## BRIEF
Leave out the pictures and retype exactly the lines from the one with "Arg52→Gly and Leu32→Ile" through the end of the records.

[Start of section]

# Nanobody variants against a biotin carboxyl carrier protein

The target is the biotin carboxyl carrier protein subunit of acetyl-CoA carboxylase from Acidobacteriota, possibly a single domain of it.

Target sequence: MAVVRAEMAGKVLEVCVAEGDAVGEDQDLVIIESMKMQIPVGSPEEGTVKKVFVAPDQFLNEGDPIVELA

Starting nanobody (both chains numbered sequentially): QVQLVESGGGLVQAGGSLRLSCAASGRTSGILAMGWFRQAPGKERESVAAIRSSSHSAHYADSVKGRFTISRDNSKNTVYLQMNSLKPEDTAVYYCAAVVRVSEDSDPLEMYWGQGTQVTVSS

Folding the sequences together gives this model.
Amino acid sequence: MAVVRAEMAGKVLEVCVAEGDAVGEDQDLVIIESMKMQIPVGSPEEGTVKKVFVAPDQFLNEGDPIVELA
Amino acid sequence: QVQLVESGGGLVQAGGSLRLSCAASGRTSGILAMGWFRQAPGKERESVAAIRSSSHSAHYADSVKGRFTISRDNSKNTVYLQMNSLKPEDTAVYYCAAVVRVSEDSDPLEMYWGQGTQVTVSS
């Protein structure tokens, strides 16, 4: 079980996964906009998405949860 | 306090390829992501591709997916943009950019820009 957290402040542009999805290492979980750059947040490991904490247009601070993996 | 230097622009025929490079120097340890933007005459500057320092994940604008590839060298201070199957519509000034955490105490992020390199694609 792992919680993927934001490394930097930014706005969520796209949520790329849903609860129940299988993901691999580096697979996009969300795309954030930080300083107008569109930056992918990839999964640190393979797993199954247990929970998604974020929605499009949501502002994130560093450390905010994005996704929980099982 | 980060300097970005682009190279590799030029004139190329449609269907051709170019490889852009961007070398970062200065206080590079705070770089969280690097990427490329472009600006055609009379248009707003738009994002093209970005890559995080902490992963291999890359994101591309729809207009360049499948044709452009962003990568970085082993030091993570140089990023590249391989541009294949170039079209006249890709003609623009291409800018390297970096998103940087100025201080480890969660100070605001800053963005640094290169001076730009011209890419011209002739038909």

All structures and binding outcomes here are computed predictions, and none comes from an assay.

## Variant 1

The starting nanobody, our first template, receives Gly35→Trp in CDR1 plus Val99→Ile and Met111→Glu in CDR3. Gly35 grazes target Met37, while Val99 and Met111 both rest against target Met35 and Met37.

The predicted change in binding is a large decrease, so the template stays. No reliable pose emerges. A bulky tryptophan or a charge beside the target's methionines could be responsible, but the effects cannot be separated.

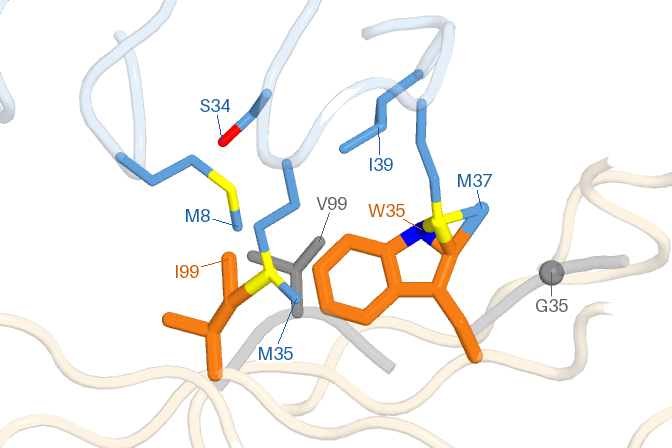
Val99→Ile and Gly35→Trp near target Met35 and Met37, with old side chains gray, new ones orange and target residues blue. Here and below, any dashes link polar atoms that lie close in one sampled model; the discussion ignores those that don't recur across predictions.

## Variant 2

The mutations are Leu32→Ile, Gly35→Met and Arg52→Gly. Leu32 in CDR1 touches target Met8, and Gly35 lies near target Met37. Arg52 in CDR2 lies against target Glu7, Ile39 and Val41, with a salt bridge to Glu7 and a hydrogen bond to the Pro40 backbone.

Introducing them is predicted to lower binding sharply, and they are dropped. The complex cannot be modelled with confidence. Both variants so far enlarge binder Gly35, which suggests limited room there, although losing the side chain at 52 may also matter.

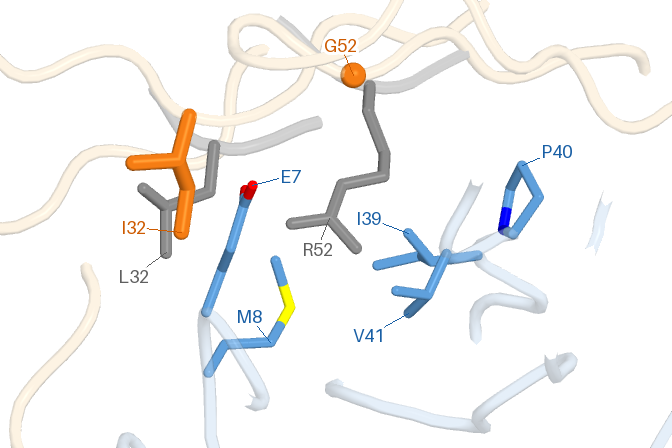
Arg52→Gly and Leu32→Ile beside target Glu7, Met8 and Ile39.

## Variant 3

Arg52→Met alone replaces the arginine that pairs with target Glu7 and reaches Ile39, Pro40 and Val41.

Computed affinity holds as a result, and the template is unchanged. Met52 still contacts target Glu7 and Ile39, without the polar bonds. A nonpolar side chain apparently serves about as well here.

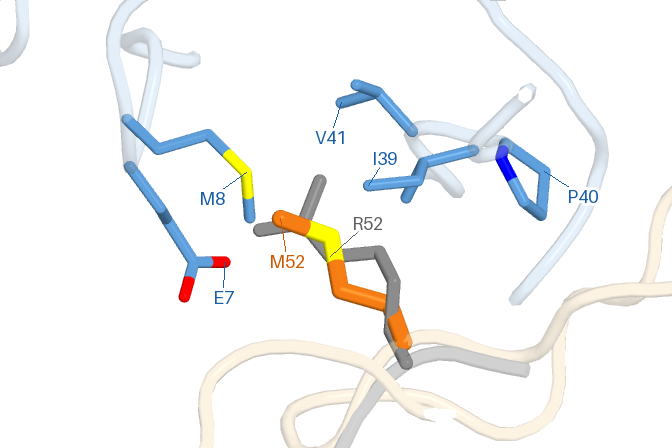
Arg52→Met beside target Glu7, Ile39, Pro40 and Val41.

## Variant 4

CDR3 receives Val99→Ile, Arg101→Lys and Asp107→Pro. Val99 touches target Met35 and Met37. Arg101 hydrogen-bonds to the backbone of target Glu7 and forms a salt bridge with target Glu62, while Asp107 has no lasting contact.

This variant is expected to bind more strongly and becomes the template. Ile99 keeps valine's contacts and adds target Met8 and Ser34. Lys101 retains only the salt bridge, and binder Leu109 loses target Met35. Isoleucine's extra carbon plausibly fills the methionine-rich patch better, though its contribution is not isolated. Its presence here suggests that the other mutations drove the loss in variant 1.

[End of section]

## EXERCISE RESPONSE
Arg52→Gly and Leu32→Ile beside target Glu7, Met8 and Ile39.

## Variant 3

Arg52→Met alone replaces the arginine that pairs with target Glu7 and reaches Ile39, Pro40 and Val41.

Computed affinity holds as a result, and the template is unchanged. Met52 still contacts target Glu7 and Ile39, without the polar bonds. A nonpolar side chain apparently serves about as well here.

Arg52→Met beside target Glu7, Ile39, Pro40 and Val41.

## Variant 4

CDR3 receives Val99→Ile, Arg101→Lys and Asp107→Pro. Val99 touches target Met35 and Met37. Arg101 hydrogen-bonds to the backbone of target Glu7 and forms a salt bridge with target Glu62, while Asp107 has no lasting contact.

This variant is expected to bind more strongly and becomes the template. Ile99 keeps valine's contacts and adds target Met8 and Ser34. Lys101 retains only the salt bridge, and binder Leu109 loses target Met35. Isoleucine's extra carbon plausibly fills the methionine-rich patch better, though its contribution is not isolated. Its presence here suggests that the other mutations drove the loss in variant 1.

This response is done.